[Stored dataset items]
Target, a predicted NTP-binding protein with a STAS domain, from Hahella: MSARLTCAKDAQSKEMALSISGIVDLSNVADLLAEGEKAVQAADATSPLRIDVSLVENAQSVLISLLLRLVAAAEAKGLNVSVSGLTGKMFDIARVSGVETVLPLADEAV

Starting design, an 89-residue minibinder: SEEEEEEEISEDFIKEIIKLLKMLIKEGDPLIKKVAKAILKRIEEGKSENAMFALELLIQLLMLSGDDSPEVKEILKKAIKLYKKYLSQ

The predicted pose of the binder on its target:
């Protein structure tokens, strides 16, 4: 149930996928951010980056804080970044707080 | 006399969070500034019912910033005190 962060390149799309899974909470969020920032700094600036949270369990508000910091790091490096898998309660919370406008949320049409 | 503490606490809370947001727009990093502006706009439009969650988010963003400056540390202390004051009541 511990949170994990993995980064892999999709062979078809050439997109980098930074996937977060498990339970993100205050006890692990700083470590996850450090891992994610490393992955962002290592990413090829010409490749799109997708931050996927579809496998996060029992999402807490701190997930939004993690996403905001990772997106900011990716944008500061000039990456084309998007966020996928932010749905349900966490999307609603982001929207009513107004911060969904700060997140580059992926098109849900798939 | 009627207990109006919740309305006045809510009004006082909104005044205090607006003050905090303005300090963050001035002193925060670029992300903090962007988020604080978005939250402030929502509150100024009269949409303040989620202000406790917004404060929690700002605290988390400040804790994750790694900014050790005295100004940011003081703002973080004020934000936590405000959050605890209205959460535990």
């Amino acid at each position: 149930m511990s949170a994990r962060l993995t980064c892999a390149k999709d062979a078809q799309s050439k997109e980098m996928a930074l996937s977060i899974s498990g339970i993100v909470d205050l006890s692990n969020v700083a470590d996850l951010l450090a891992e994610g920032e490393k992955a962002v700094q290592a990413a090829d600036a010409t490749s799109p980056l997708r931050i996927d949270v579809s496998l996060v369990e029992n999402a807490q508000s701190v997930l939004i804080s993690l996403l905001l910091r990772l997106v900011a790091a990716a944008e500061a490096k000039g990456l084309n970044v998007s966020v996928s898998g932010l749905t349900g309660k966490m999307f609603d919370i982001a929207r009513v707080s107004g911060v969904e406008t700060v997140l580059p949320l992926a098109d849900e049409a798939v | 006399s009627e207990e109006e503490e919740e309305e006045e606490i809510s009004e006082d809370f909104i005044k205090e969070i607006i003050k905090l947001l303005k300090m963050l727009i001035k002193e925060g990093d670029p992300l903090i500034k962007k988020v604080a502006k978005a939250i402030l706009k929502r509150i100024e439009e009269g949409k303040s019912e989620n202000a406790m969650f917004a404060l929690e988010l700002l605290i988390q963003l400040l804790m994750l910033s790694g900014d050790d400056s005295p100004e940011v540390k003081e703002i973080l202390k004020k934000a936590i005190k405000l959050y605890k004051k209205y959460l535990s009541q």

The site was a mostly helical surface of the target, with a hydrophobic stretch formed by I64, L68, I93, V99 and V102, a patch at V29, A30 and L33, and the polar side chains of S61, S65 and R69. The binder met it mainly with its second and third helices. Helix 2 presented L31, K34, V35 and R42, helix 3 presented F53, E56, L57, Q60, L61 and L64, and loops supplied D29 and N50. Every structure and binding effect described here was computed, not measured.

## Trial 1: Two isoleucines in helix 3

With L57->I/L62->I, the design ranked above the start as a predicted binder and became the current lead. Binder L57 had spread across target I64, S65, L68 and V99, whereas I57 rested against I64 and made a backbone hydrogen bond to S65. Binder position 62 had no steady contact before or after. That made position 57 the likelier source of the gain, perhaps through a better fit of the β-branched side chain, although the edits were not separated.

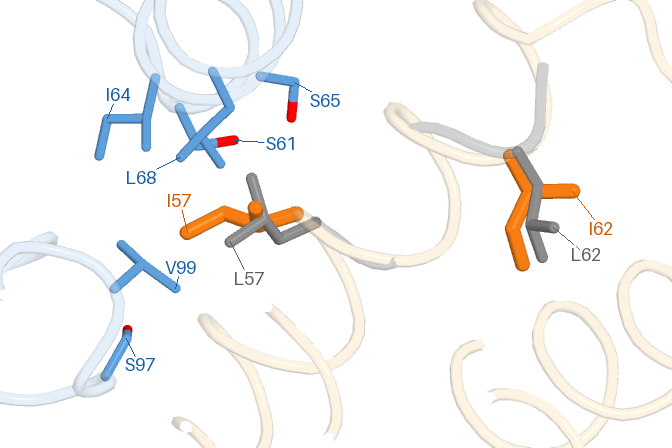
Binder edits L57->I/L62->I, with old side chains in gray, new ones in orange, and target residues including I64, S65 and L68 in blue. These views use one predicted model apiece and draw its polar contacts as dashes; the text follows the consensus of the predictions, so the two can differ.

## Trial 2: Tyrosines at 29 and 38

- [YOUR GOAL]: Give back exactly the lines from the first line of the records through the line holding "The predicted pose", including both of those lines and leaving out all others.

- [SOLUTION BELOW]:
Target, a predicted NTP-binding protein with a STAS domain, from Hahella: MSARLTCAKDAQSKEMALSISGIVDLSNVADLLAEGEKAVQAADATSPLRIDVSLVENAQSVLISLLLRLVAAAEAKGLNVSVSGLTGKMFDIARVSGVETVLPLADEAV

Starting design, an 89-residue minibinder: SEEEEEEEISEDFIKEIIKLLKMLIKEGDPLIKKVAKAILKRIEEGKSENAMFALELLIQLLMLSGDDSPEVKEILKKAIKLYKKYLSQ

The predicted pose of the binder on its target:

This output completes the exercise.